Зарудный тяжело поднялся с кресла, подошел к книжному шкафу, достал альбом в плотном зеленом переплете.
– Здесь я собрал фотографии за многие годы, вот гляди, - он указал на фотокарточку, пожелтевшую от времени, с которой смотрел снятый во весь рост военный: рослый, плечистый молодой мужчина с красивыми темными глазами, копной черных волос.

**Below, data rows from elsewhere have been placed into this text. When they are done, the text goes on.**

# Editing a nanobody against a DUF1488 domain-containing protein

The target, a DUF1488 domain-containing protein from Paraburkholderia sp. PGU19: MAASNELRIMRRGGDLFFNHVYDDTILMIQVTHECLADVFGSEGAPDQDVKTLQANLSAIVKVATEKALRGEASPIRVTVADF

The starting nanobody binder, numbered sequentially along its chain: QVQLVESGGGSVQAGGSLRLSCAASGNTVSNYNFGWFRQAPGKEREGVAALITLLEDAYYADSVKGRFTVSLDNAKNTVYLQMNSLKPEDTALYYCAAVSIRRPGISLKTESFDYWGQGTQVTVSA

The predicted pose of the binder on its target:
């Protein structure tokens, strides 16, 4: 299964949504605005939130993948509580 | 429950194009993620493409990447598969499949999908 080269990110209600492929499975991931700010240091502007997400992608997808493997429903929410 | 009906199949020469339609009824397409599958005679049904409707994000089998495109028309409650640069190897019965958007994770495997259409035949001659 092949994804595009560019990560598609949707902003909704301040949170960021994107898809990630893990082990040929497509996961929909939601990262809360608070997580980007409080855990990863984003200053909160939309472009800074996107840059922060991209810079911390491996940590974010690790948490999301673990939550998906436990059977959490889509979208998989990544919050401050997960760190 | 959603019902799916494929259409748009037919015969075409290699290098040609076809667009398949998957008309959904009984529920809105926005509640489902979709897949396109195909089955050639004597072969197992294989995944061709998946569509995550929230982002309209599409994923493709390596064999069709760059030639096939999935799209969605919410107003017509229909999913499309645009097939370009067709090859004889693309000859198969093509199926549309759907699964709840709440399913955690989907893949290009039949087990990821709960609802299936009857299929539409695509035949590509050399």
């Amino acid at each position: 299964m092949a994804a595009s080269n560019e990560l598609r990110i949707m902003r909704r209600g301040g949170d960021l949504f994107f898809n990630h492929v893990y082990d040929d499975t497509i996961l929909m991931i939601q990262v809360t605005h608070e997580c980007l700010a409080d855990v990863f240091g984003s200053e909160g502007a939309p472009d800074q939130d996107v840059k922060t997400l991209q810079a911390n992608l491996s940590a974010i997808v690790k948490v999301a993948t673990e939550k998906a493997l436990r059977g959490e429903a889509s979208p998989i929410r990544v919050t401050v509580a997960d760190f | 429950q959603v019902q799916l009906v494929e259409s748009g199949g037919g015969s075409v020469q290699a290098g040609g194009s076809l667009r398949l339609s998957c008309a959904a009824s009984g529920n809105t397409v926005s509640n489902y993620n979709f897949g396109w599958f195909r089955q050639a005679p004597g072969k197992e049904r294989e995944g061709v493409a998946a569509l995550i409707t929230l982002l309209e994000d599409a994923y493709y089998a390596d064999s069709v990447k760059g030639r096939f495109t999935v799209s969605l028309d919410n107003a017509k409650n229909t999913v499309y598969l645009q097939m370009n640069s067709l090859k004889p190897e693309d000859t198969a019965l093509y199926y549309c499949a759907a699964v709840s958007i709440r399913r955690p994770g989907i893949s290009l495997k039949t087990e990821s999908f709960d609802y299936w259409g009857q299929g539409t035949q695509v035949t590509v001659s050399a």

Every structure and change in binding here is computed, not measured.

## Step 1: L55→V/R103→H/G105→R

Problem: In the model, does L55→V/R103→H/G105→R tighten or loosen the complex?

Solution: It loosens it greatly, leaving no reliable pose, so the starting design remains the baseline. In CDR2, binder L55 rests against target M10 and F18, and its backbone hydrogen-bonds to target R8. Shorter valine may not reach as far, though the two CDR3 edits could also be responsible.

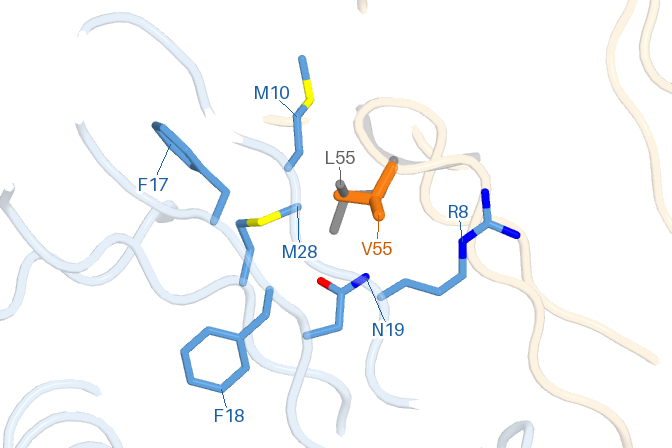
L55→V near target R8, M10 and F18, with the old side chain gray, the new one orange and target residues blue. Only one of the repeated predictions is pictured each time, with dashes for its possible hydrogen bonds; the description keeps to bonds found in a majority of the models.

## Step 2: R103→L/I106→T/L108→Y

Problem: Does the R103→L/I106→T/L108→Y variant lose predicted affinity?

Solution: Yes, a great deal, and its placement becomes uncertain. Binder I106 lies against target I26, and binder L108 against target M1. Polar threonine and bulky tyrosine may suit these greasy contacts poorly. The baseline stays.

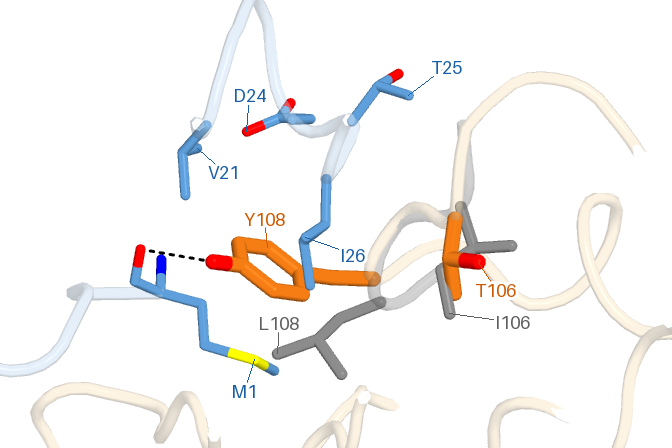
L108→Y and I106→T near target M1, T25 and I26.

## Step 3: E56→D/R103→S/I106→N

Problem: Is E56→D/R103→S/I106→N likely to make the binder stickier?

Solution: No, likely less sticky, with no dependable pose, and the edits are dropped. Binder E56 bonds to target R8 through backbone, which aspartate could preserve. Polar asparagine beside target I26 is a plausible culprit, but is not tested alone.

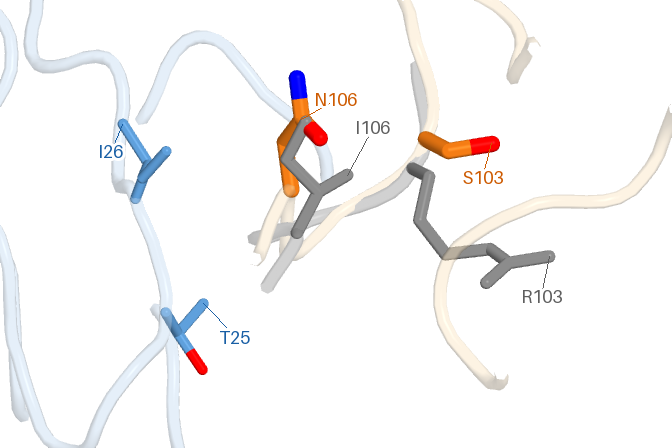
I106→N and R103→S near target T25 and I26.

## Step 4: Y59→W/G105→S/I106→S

– Узнаешь? Это я двадцать три года назад, в самом начале службы в ЧК. Гляди, каким был орлом! Когда организовали ЧК, меня, как проверенного боевого товарища, направили туда на оперативную работу... Сколько я тогда перешлепал народу - счету нет! Как же - враги революции! Виноват, не виноват - некогда выяснять! К стенке! Гляжу я теперь на того Григория Зарудного - и не знаю, куда от стыда старые глаза свои прозревшие девать. Мне в ту пору, Ефим, человека было убить - что муху раздавить, а то и проще. Революция требует жертв - о чем еще разговор?! Наганы работали день и ночь, можно сказать до полного накала. Правильно оно, нет ли, - задумываться вроде и не к чему было... Только задуматься все-таки пришлось.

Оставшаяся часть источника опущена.